Segment Open

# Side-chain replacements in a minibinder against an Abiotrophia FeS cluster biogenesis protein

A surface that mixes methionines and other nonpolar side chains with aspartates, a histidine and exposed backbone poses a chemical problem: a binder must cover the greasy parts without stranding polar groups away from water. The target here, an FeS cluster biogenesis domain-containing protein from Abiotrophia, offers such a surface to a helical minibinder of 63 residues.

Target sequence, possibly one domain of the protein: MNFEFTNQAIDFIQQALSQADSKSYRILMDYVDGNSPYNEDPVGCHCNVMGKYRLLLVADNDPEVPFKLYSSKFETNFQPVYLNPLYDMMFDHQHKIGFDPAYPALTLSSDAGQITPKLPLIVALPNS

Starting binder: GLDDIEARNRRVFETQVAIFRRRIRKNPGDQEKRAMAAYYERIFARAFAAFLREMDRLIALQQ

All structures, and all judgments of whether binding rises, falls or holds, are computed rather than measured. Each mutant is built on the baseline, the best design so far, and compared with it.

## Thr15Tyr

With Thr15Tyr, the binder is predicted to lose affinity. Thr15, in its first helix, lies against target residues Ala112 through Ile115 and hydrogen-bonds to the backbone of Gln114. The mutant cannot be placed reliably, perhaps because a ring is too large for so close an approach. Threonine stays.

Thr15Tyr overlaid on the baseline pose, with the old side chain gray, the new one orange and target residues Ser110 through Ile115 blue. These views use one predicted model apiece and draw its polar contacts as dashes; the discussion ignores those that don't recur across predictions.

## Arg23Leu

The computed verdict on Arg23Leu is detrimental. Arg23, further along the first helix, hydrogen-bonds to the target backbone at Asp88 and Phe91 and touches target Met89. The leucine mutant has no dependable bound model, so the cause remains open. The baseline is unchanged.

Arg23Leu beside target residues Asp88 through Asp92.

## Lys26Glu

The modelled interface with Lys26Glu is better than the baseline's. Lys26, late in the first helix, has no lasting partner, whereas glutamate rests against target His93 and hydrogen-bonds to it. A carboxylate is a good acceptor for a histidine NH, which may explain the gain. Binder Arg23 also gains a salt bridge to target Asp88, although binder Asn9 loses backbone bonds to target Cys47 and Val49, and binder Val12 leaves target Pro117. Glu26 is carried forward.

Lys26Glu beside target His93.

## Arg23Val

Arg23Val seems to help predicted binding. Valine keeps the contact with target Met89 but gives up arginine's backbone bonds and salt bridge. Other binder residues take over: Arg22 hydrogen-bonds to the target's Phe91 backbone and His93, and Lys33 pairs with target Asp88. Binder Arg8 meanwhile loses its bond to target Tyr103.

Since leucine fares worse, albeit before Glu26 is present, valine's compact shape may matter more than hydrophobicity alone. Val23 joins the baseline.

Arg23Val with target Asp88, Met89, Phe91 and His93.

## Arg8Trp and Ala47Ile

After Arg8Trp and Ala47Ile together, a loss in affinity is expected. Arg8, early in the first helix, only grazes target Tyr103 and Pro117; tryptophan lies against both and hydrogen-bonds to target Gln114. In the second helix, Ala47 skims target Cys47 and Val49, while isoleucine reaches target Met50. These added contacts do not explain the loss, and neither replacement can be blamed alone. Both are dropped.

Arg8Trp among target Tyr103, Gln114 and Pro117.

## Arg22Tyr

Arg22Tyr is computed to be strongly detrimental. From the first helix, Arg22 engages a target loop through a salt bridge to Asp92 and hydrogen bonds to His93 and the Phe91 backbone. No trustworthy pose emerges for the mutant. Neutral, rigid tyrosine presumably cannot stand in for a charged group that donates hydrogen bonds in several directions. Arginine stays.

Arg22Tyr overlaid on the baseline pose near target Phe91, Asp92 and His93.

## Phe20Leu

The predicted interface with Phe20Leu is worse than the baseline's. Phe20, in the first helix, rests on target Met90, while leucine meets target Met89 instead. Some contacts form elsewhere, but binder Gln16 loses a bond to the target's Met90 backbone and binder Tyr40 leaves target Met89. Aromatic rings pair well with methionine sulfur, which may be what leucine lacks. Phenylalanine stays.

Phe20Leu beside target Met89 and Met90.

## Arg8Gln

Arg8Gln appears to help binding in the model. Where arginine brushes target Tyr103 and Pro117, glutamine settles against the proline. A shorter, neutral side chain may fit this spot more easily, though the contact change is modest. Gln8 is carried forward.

Segment Closed

What you will do:
Restate precisely, and with nothing added, the lines from the one with "Arg22Tyr overlaid on" through the final line of the material.

Result of the exercise:
Arg22Tyr overlaid on the baseline pose near target Phe91, Asp92 and His93.

## Phe20Leu

The predicted interface with Phe20Leu is worse than the baseline's. Phe20, in the first helix, rests on target Met90, while leucine meets target Met89 instead. Some contacts form elsewhere, but binder Gln16 loses a bond to the target's Met90 backbone and binder Tyr40 leaves target Met89. Aromatic rings pair well with methionine sulfur, which may be what leucine lacks. Phenylalanine stays.

Phe20Leu beside target Met89 and Met90.

## Arg8Gln

Arg8Gln appears to help binding in the model. Where arginine brushes target Tyr103 and Pro117, glutamine settles against the proline. A shorter, neutral side chain may fit this spot more easily, though the contact change is modest. Gln8 is carried forward.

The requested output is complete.